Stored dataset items
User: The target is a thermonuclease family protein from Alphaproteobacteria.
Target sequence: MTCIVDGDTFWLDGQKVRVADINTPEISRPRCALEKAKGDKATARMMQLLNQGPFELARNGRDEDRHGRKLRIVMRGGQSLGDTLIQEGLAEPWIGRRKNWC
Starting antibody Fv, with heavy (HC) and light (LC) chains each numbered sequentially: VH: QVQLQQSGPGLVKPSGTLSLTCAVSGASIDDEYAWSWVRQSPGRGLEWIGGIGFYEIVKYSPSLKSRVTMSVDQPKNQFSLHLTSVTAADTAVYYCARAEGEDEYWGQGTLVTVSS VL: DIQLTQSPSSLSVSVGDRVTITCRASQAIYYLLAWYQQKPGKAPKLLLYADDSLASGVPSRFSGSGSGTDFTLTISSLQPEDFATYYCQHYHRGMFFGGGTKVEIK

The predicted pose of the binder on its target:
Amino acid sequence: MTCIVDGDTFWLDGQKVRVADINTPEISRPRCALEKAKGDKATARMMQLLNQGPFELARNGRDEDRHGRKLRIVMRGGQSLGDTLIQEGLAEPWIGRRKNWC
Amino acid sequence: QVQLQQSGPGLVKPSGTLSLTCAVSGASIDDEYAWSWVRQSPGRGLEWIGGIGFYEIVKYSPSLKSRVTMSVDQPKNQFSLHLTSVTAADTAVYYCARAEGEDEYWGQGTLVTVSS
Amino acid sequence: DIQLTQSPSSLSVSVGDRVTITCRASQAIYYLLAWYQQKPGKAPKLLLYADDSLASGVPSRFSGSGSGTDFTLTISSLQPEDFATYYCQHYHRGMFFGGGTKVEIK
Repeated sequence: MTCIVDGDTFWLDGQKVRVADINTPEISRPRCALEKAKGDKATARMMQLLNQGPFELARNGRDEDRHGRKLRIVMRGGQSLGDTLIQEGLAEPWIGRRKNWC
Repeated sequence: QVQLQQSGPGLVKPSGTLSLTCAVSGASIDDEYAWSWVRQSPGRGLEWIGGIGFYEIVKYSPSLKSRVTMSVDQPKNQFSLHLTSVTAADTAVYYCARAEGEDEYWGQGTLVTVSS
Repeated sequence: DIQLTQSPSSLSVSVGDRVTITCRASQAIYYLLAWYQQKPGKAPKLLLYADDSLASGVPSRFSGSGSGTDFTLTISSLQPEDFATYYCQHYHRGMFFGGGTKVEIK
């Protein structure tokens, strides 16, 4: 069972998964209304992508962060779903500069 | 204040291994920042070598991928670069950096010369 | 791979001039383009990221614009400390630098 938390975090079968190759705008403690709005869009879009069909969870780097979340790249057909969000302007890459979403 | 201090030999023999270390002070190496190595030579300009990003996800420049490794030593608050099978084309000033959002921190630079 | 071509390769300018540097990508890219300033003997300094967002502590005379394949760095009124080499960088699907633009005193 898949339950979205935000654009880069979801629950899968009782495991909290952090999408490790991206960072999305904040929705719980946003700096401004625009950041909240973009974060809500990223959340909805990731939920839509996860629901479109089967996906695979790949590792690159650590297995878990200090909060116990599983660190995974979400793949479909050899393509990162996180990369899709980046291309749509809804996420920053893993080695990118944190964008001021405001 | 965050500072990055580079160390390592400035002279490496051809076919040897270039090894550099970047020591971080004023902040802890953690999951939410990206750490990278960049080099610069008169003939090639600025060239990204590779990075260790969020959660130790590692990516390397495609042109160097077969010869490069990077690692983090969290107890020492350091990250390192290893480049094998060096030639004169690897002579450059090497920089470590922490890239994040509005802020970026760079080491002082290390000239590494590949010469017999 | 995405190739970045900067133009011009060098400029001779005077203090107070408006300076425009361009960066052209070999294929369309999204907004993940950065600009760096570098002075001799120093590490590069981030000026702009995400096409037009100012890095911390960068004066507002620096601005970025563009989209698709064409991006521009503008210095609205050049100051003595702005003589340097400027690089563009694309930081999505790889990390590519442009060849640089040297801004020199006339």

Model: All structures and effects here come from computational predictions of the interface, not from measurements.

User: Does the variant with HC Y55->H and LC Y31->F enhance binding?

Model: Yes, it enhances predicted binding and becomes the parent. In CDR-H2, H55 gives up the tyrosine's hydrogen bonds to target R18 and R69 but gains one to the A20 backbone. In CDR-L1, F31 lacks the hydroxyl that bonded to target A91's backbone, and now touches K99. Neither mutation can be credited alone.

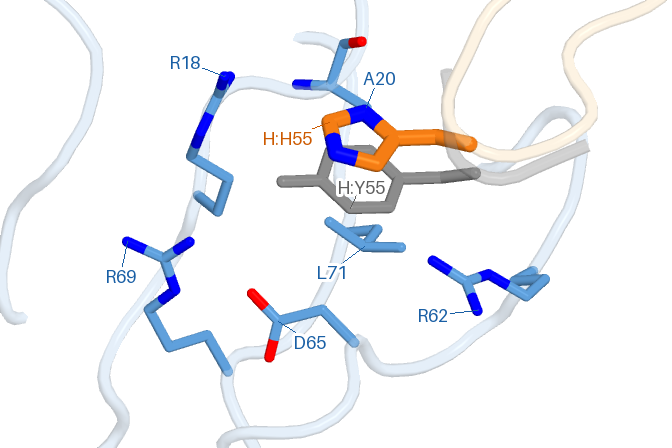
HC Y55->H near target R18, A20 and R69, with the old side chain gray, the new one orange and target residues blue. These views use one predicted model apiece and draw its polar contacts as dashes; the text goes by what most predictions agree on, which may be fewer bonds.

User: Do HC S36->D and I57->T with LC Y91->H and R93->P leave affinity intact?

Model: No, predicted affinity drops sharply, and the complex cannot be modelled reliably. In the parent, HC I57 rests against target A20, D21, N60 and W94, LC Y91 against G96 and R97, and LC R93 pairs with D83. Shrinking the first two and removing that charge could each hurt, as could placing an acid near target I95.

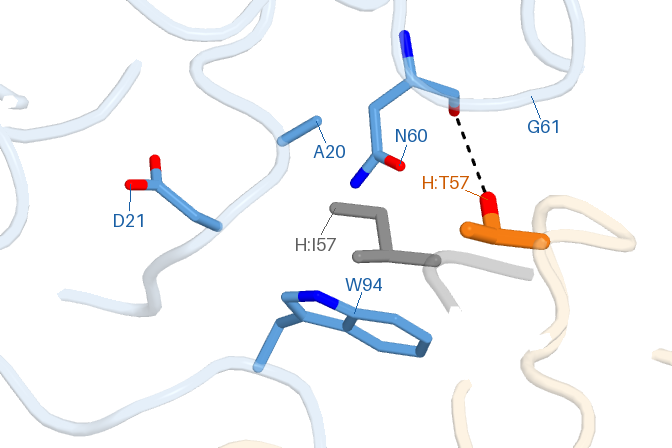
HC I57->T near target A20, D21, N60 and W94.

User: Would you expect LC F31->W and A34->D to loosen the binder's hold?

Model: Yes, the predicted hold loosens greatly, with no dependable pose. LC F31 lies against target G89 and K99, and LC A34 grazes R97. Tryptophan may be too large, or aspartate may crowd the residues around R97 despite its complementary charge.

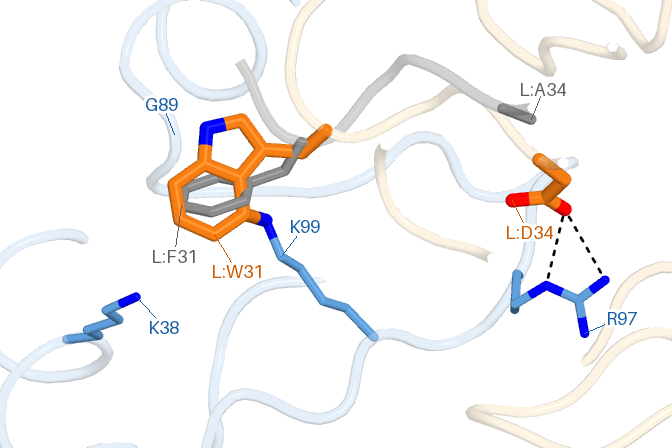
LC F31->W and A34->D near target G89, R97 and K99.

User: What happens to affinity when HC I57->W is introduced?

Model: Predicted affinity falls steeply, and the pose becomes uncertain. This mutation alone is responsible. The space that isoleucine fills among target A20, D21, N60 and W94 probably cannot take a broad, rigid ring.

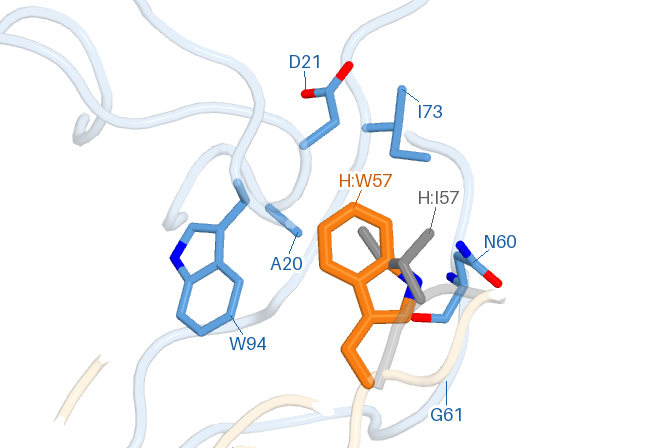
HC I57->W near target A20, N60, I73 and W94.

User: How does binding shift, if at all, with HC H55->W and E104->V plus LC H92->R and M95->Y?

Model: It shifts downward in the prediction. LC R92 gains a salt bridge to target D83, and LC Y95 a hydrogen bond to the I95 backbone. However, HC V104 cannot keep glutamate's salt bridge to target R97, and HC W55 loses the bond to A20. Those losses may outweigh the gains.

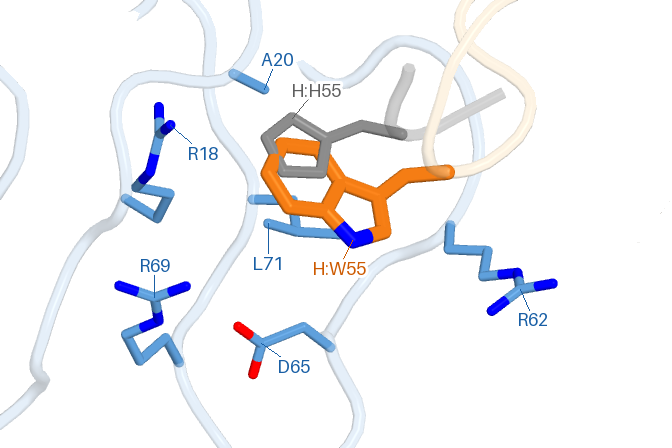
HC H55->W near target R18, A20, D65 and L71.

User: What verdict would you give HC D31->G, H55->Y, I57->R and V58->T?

Directions for this task:
Show the lines of the entries that include the string "MTCIVDGDTFWLDGQKVRVADINTPEISRPRCALEKAKGDKATARMMQLLNQGPFELARNGRDEDRHGRKLRIVMRGGQSLGDTLIQEGLAEPWIGRRKNWC", copying each in full.

Task result:
Target sequence: MTCIVDGDTFWLDGQKVRVADINTPEISRPRCALEKAKGDKATARMMQLLNQGPFELARNGRDEDRHGRKLRIVMRGGQSLGDTLIQEGLAEPWIGRRKNWC
Amino acid sequence: MTCIVDGDTFWLDGQKVRVADINTPEISRPRCALEKAKGDKATARMMQLLNQGPFELARNGRDEDRHGRKLRIVMRGGQSLGDTLIQEGLAEPWIGRRKNWC
Repeated sequence: MTCIVDGDTFWLDGQKVRVADINTPEISRPRCALEKAKGDKATARMMQLLNQGPFELARNGRDEDRHGRKLRIVMRGGQSLGDTLIQEGLAEPWIGRRKNWC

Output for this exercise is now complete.